= Assignment =
Please copy every line of the data in which the string "forward" appears.

= Listed entries =
····················

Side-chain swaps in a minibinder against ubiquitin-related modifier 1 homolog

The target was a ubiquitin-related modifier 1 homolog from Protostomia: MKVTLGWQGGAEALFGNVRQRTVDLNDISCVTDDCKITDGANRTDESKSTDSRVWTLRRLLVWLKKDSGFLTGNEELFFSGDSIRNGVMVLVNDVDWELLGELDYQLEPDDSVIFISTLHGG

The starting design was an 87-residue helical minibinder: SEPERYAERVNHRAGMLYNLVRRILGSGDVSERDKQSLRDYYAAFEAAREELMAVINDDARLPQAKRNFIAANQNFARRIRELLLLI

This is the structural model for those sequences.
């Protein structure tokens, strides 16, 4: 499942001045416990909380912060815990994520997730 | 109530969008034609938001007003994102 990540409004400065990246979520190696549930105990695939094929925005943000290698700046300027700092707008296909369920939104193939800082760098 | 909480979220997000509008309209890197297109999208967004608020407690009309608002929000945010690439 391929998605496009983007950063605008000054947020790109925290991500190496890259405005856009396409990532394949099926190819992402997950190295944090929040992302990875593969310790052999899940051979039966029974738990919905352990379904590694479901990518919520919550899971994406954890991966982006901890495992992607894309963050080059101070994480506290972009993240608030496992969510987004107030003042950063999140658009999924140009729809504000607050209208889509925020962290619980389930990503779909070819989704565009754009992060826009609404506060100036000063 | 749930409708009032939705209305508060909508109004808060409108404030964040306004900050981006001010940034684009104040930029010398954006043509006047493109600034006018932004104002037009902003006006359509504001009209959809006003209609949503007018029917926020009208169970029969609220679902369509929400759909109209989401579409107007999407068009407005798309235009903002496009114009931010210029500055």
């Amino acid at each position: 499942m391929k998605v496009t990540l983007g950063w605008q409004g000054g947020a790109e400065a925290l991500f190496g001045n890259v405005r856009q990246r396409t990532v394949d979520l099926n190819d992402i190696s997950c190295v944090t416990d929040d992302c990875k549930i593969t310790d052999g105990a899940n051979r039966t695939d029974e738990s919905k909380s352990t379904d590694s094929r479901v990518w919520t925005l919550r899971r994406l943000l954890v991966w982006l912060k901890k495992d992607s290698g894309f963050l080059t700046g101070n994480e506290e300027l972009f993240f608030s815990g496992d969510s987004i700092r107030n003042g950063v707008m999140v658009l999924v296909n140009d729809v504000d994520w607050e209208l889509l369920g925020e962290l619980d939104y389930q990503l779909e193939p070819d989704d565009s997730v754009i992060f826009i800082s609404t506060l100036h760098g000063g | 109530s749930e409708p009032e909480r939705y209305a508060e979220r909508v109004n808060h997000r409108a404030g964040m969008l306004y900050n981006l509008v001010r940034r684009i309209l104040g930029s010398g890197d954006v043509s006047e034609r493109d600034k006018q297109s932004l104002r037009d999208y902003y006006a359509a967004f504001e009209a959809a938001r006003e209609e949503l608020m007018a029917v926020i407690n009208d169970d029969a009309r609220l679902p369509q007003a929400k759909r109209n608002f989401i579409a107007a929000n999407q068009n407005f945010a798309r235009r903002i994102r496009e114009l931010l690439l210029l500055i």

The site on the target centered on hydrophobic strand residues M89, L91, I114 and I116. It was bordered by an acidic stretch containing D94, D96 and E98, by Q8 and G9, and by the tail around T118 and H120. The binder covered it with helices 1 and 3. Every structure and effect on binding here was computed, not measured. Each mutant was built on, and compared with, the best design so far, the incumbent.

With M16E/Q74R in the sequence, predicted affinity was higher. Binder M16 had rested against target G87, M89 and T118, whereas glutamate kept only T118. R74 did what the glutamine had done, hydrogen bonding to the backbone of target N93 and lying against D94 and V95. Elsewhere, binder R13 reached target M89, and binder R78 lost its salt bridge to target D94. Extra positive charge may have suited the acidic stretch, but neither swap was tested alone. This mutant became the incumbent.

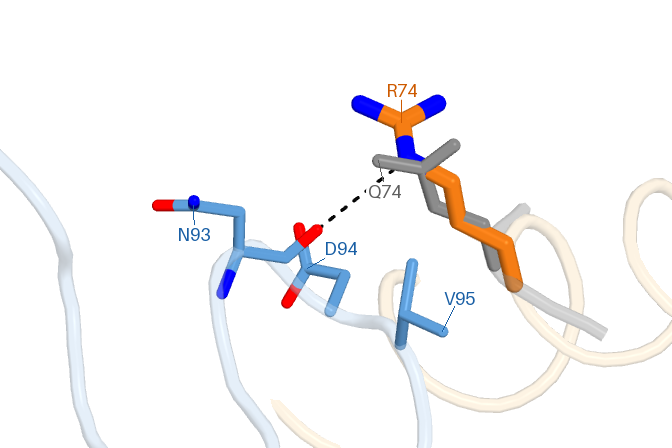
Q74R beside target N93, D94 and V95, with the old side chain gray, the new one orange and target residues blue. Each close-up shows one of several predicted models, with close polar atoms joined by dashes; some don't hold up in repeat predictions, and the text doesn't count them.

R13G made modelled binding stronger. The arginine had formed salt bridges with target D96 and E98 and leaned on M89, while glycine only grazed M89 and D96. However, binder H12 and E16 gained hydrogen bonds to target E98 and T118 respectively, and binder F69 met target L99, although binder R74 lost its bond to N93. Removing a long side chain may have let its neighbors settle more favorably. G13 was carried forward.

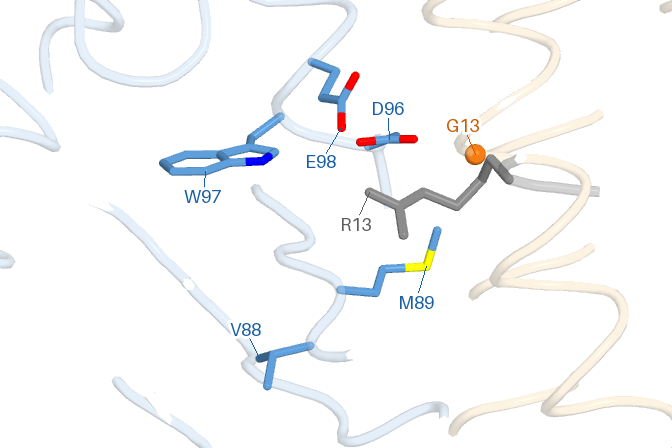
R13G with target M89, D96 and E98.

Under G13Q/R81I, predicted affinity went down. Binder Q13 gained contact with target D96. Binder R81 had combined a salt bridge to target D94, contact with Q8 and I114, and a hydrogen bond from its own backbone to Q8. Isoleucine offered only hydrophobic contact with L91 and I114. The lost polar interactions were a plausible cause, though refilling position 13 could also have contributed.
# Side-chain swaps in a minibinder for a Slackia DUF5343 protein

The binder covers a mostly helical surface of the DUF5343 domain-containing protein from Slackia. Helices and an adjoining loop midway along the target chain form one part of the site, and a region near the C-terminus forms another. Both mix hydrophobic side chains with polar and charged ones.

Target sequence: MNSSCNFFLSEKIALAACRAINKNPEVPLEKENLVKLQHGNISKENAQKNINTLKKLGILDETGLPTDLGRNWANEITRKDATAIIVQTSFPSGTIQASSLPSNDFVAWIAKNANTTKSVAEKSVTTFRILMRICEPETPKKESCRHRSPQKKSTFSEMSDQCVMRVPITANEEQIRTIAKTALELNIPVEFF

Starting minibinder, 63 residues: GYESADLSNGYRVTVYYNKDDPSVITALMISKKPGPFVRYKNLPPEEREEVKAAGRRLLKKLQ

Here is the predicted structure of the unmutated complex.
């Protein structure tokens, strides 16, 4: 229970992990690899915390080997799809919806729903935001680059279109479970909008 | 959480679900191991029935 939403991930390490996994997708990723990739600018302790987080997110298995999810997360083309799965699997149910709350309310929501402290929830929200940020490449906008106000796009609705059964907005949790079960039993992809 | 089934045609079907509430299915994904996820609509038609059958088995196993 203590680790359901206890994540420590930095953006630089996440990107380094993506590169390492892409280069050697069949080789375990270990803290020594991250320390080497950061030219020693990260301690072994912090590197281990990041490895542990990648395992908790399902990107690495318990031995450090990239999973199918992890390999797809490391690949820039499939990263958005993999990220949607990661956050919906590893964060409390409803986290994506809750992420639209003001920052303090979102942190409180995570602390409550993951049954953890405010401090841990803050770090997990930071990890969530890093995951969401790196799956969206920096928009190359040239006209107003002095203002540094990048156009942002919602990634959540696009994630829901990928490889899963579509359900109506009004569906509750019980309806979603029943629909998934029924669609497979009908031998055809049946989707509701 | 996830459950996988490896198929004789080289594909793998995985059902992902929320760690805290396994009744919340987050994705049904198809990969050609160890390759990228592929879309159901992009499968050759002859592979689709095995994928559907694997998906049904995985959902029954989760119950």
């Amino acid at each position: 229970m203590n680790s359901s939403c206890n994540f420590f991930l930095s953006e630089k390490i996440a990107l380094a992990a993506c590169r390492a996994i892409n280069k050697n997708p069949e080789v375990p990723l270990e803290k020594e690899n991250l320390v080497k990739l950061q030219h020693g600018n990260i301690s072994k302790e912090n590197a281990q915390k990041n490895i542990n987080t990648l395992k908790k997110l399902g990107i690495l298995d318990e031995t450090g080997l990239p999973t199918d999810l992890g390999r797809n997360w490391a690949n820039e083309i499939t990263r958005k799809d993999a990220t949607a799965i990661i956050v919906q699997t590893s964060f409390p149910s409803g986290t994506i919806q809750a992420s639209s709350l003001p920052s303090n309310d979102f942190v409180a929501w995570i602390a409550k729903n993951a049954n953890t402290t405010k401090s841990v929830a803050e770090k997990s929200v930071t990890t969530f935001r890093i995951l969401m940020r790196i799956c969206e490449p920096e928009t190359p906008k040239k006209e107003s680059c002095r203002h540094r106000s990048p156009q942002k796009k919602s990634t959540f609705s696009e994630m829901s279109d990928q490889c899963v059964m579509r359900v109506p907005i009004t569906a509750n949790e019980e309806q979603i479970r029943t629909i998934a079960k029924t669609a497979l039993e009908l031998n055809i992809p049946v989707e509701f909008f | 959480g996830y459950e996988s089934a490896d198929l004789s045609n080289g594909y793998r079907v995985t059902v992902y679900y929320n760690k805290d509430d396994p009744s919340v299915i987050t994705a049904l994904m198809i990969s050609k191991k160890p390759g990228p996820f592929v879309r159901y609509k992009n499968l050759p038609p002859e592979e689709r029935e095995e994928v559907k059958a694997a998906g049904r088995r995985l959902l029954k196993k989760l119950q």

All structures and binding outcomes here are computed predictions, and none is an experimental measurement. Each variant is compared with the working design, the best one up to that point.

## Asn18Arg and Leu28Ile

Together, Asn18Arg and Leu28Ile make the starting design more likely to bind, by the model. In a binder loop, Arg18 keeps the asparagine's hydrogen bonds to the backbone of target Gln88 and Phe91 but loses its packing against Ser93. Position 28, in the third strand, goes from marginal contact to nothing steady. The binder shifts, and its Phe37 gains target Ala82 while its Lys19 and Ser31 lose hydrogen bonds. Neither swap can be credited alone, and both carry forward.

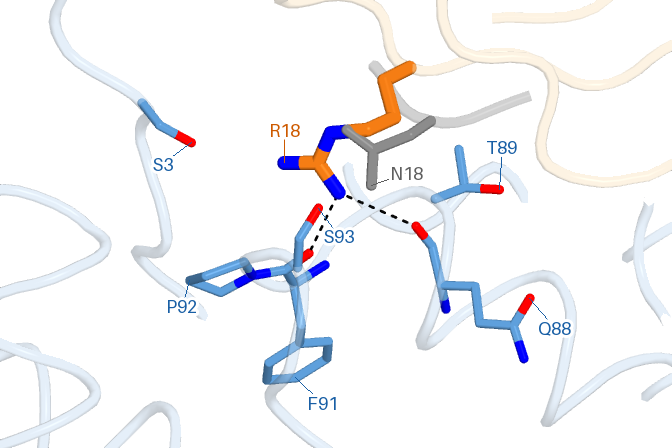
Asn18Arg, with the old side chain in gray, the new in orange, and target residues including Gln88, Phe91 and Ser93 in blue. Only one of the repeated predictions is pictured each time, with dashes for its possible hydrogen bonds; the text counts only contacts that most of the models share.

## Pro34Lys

····················

= Exercise result =
R13G made modelled binding stronger. The arginine had formed salt bridges with target D96 and E98 and leaned on M89, while glycine only grazed M89 and D96. However, binder H12 and E16 gained hydrogen bonds to target E98 and T118 respectively, and binder F69 met target L99, although binder R74 lost its bond to N93. Removing a long side chain may have let its neighbors settle more favorably. G13 was carried forward.
Together, Asn18Arg and Leu28Ile make the starting design more likely to bind, by the model. In a binder loop, Arg18 keeps the asparagine's hydrogen bonds to the backbone of target Gln88 and Phe91 but loses its packing against Ser93. Position 28, in the third strand, goes from marginal contact to nothing steady. The binder shifts, and its Phe37 gains target Ala82 while its Lys19 and Ser31 lose hydrogen bonds. Neither swap can be credited alone, and both carry forward.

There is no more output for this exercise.